--- START ---
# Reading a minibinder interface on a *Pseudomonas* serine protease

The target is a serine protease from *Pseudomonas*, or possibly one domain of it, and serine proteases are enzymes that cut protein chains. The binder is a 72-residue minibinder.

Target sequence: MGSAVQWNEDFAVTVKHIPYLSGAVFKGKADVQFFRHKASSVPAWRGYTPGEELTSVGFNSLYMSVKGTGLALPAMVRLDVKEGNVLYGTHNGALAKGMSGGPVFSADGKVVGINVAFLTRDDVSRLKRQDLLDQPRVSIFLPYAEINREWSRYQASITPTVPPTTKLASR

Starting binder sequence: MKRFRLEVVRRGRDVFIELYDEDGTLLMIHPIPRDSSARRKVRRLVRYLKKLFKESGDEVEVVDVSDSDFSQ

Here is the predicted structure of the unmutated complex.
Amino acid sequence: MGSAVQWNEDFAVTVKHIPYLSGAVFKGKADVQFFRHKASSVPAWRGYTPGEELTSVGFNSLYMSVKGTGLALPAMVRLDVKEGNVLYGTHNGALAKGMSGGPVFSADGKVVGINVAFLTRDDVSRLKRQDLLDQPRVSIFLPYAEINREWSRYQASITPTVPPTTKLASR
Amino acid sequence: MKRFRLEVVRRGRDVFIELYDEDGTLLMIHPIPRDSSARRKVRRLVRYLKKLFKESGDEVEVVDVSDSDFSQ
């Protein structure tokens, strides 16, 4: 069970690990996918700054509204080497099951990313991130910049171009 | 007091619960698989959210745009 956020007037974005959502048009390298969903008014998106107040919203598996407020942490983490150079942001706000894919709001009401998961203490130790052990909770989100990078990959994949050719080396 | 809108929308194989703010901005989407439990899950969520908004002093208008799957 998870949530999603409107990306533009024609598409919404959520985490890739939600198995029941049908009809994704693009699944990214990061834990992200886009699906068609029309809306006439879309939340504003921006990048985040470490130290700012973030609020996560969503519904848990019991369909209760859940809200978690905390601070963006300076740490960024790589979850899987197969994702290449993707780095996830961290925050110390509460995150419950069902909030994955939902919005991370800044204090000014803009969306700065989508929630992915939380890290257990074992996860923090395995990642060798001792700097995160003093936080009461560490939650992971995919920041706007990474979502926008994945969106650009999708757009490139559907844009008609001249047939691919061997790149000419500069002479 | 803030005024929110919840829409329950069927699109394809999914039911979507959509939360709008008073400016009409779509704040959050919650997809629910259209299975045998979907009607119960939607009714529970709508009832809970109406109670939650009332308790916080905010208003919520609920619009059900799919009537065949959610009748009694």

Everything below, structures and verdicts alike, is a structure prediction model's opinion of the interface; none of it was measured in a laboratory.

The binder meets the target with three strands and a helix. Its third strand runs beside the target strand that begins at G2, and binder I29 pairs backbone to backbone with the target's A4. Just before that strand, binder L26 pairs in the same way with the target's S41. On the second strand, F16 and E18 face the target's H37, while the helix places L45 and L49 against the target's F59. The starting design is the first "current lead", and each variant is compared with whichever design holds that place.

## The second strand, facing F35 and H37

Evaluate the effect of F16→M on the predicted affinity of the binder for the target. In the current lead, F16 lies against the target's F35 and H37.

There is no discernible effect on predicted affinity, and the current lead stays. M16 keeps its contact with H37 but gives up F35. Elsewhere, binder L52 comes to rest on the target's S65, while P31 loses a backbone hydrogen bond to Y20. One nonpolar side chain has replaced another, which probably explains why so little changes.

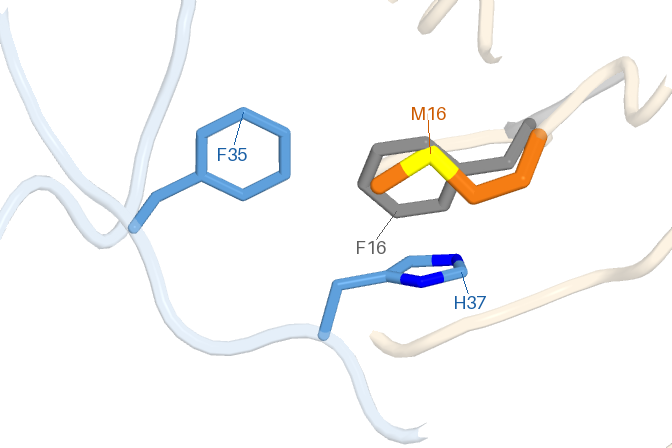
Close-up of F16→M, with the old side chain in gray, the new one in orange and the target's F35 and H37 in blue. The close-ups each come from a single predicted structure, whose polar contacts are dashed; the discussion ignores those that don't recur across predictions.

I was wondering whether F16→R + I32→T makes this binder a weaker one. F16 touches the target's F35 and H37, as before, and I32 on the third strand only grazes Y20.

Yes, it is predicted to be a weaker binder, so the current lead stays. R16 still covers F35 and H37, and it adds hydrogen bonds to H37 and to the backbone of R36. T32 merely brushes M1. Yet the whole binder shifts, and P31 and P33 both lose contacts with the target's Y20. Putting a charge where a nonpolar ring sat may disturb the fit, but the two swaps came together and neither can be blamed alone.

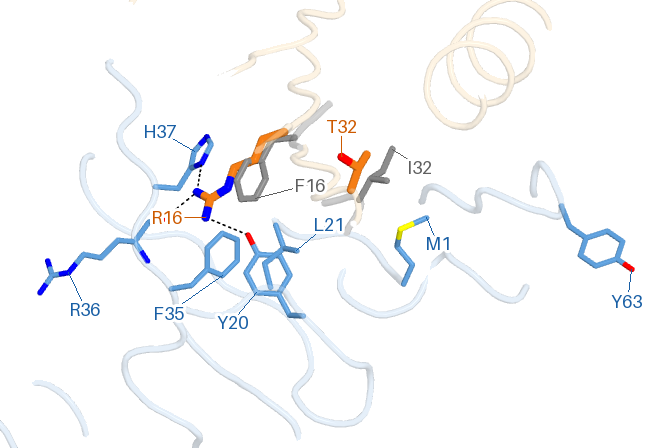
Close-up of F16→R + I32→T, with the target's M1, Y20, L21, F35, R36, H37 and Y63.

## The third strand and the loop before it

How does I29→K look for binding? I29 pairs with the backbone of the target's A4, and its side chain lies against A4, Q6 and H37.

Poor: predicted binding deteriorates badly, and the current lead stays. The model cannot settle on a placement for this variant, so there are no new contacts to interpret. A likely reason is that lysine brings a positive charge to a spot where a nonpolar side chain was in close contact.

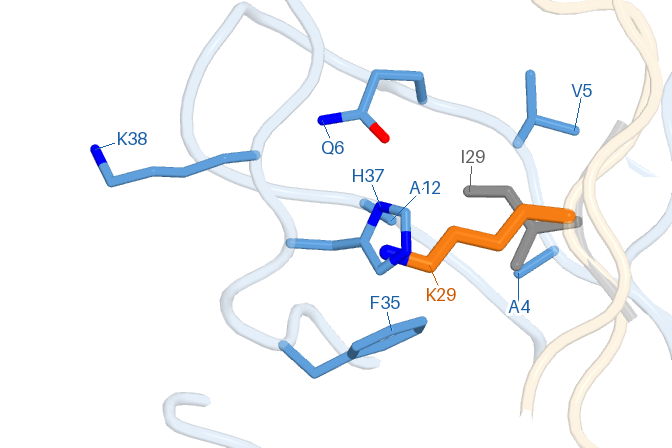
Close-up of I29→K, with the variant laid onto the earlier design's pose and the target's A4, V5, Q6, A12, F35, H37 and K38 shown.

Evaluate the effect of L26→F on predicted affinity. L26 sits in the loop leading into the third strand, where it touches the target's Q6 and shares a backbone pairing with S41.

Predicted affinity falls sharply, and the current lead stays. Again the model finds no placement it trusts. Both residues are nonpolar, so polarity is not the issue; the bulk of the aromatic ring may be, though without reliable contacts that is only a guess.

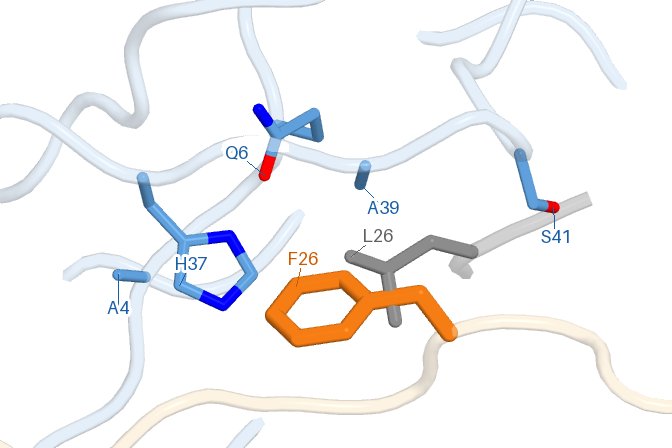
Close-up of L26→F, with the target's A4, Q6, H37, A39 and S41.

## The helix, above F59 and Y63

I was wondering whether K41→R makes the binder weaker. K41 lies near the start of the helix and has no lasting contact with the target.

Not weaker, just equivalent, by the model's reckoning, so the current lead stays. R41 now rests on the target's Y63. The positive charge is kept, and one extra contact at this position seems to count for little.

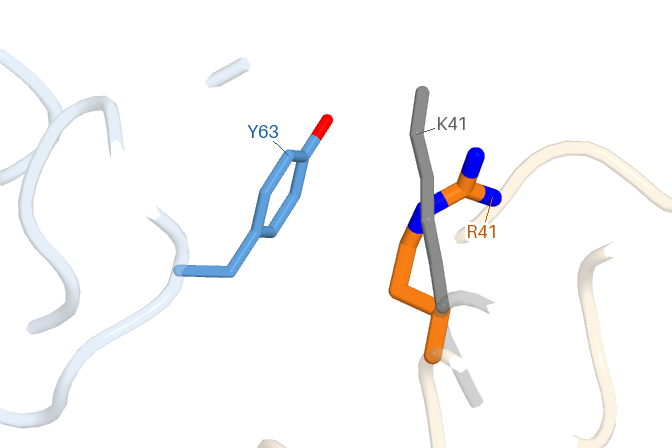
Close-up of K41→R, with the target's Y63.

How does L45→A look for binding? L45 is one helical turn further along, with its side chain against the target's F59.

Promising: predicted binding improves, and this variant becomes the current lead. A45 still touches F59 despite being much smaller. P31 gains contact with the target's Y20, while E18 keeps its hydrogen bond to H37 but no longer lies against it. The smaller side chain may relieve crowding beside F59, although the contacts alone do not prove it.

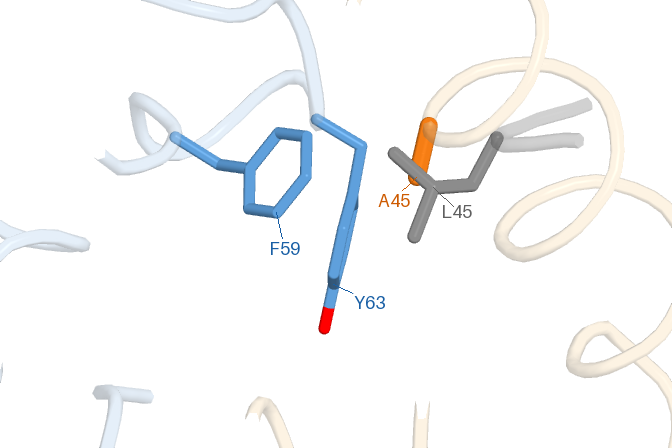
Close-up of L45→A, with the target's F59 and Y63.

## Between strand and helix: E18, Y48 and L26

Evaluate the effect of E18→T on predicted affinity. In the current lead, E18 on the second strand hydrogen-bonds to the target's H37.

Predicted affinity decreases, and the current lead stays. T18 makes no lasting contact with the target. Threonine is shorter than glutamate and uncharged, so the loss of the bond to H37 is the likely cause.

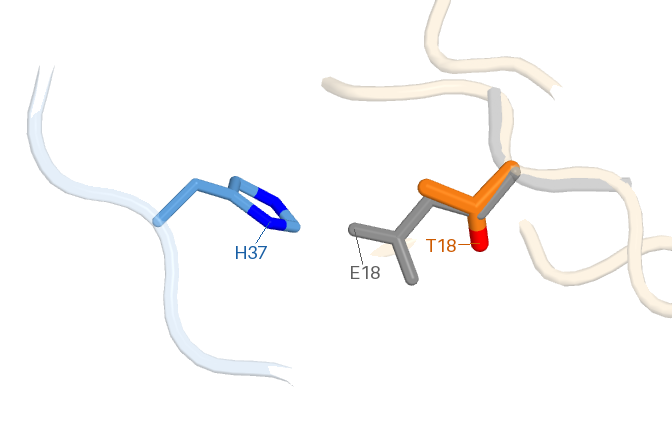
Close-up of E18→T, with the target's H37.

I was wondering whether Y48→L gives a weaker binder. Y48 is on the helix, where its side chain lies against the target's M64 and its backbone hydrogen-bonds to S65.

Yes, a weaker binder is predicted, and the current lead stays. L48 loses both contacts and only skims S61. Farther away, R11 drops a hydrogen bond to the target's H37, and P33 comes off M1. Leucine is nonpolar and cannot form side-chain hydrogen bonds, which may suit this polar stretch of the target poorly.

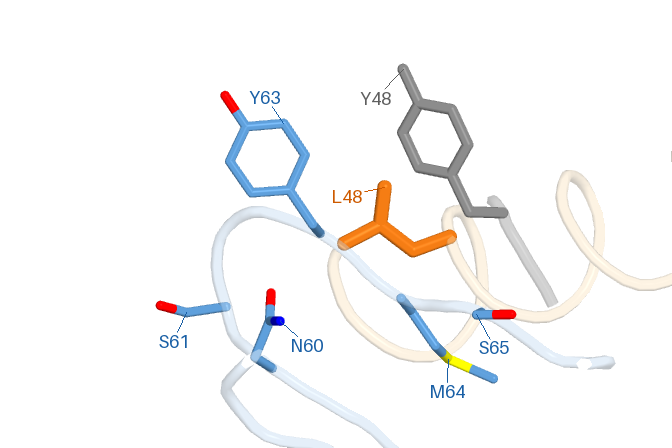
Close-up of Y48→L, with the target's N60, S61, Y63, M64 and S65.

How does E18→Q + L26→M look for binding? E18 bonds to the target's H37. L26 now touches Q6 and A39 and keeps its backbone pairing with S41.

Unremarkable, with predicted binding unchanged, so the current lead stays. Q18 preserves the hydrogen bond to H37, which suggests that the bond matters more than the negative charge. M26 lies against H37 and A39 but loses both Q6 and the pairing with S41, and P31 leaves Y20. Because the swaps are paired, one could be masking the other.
--- END ---
Exercise requirements: When you return the listing, keep it exact and omit any pictures it holds.

Solution:
# Reading a minibinder interface on a *Pseudomonas* serine protease

The target is a serine protease from *Pseudomonas*, or possibly one domain of it, and serine proteases are enzymes that cut protein chains. The binder is a 72-residue minibinder.

Target sequence: MGSAVQWNEDFAVTVKHIPYLSGAVFKGKADVQFFRHKASSVPAWRGYTPGEELTSVGFNSLYMSVKGTGLALPAMVRLDVKEGNVLYGTHNGALAKGMSGGPVFSADGKVVGINVAFLTRDDVSRLKRQDLLDQPRVSIFLPYAEINREWSRYQASITPTVPPTTKLASR

Starting binder sequence: MKRFRLEVVRRGRDVFIELYDEDGTLLMIHPIPRDSSARRKVRRLVRYLKKLFKESGDEVEVVDVSDSDFSQ

Here is the predicted structure of the unmutated complex.
Amino acid sequence: MGSAVQWNEDFAVTVKHIPYLSGAVFKGKADVQFFRHKASSVPAWRGYTPGEELTSVGFNSLYMSVKGTGLALPAMVRLDVKEGNVLYGTHNGALAKGMSGGPVFSADGKVVGINVAFLTRDDVSRLKRQDLLDQPRVSIFLPYAEINREWSRYQASITPTVPPTTKLASR
Amino acid sequence: MKRFRLEVVRRGRDVFIELYDEDGTLLMIHPIPRDSSARRKVRRLVRYLKKLFKESGDEVEVVDVSDSDFSQ
């Protein structure tokens, strides 16, 4: 069970690990996918700054509204080497099951990313991130910049171009 | 007091619960698989959210745009 956020007037974005959502048009390298969903008014998106107040919203598996407020942490983490150079942001706000894919709001009401998961203490130790052990909770989100990078990959994949050719080396 | 809108929308194989703010901005989407439990899950969520908004002093208008799957 998870949530999603409107990306533009024609598409919404959520985490890739939600198995029941049908009809994704693009699944990214990061834990992200886009699906068609029309809306006439879309939340504003921006990048985040470490130290700012973030609020996560969503519904848990019991369909209760859940809200978690905390601070963006300076740490960024790589979850899987197969994702290449993707780095996830961290925050110390509460995150419950069902909030994955939902919005991370800044204090000014803009969306700065989508929630992915939380890290257990074992996860923090395995990642060798001792700097995160003093936080009461560490939650992971995919920041706007990474979502926008994945969106650009999708757009490139559907844009008609001249047939691919061997790149000419500069002479 | 803030005024929110919840829409329950069927699109394809999914039911979507959509939360709008008073400016009409779509704040959050919650997809629910259209299975045998979907009607119960939607009714529970709508009832809970109406109670939650009332308790916080905010208003919520609920619009059900799919009537065949959610009748009694």

Everything below, structures and verdicts alike, is a structure prediction model's opinion of the interface; none of it was measured in a laboratory.

The binder meets the target with three strands and a helix. Its third strand runs beside the target strand that begins at G2, and binder I29 pairs backbone to backbone with the target's A4. Just before that strand, binder L26 pairs in the same way with the target's S41. On the second strand, F16 and E18 face the target's H37, while the helix places L45 and L49 against the target's F59. The starting design is the first "current lead", and each variant is compared with whichever design holds that place.

## The second strand, facing F35 and H37

Evaluate the effect of F16→M on the predicted affinity of the binder for the target. In the current lead, F16 lies against the target's F35 and H37.

There is no discernible effect on predicted affinity, and the current lead stays. M16 keeps its contact with H37 but gives up F35. Elsewhere, binder L52 comes to rest on the target's S65, while P31 loses a backbone hydrogen bond to Y20. One nonpolar side chain has replaced another, which probably explains why so little changes.

Close-up of F16→M, with the old side chain in gray, the new one in orange and the target's F35 and H37 in blue. The close-ups each come from a single predicted structure, whose polar contacts are dashed; the discussion ignores those that don't recur across predictions.

I was wondering whether F16→R + I32→T makes this binder a weaker one. F16 touches the target's F35 and H37, as before, and I32 on the third strand only grazes Y20.

Yes, it is predicted to be a weaker binder, so the current lead stays. R16 still covers F35 and H37, and it adds hydrogen bonds to H37 and to the backbone of R36. T32 merely brushes M1. Yet the whole binder shifts, and P31 and P33 both lose contacts with the target's Y20. Putting a charge where a nonpolar ring sat may disturb the fit, but the two swaps came together and neither can be blamed alone.

Close-up of F16→R + I32→T, with the target's M1, Y20, L21, F35, R36, H37 and Y63.

## The third strand and the loop before it

How does I29→K look for binding? I29 pairs with the backbone of the target's A4, and its side chain lies against A4, Q6 and H37.

Poor: predicted binding deteriorates badly, and the current lead stays. The model cannot settle on a placement for this variant, so there are no new contacts to interpret. A likely reason is that lysine brings a positive charge to a spot where a nonpolar side chain was in close contact.

Close-up of I29→K, with the variant laid onto the earlier design's pose and the target's A4, V5, Q6, A12, F35, H37 and K38 shown.

Evaluate the effect of L26→F on predicted affinity. L26 sits in the loop leading into the third strand, where it touches the target's Q6 and shares a backbone pairing with S41.

Predicted affinity falls sharply, and the current lead stays. Again the model finds no placement it trusts. Both residues are nonpolar, so polarity is not the issue; the bulk of the aromatic ring may be, though without reliable contacts that is only a guess.

Close-up of L26→F, with the target's A4, Q6, H37, A39 and S41.

## The helix, above F59 and Y63

I was wondering whether K41→R makes the binder weaker. K41 lies near the start of the helix and has no lasting contact with the target.

Not weaker, just equivalent, by the model's reckoning, so the current lead stays. R41 now rests on the target's Y63. The positive charge is kept, and one extra contact at this position seems to count for little.

Close-up of K41→R, with the target's Y63.

How does L45→A look for binding? L45 is one helical turn further along, with its side chain against the target's F59.

Promising: predicted binding improves, and this variant becomes the current lead. A45 still touches F59 despite being much smaller. P31 gains contact with the target's Y20, while E18 keeps its hydrogen bond to H37 but no longer lies against it. The smaller side chain may relieve crowding beside F59, although the contacts alone do not prove it.

Close-up of L45→A, with the target's F59 and Y63.

## Between strand and helix: E18, Y48 and L26

Evaluate the effect of E18→T on predicted affinity. In the current lead, E18 on the second strand hydrogen-bonds to the target's H37.

Predicted affinity decreases, and the current lead stays. T18 makes no lasting contact with the target. Threonine is shorter than glutamate and uncharged, so the loss of the bond to H37 is the likely cause.

Close-up of E18→T, with the target's H37.

I was wondering whether Y48→L gives a weaker binder. Y48 is on the helix, where its side chain lies against the target's M64 and its backbone hydrogen-bonds to S65.

Yes, a weaker binder is predicted, and the current lead stays. L48 loses both contacts and only skims S61. Farther away, R11 drops a hydrogen bond to the target's H37, and P33 comes off M1. Leucine is nonpolar and cannot form side-chain hydrogen bonds, which may suit this polar stretch of the target poorly.

Close-up of Y48→L, with the target's N60, S61, Y63, M64 and S65.

How does E18→Q + L26→M look for binding? E18 bonds to the target's H37. L26 now touches Q6 and A39 and keeps its backbone pairing with S41.

Unremarkable, with predicted binding unchanged, so the current lead stays. Q18 preserves the hydrogen bond to H37, which suggests that the bond matters more than the negative charge. M26 lies against H37 and A39 but loses both Q6 and the pairing with S41, and P31 leaves Y20. Because the swaps are paired, one could be masking the other.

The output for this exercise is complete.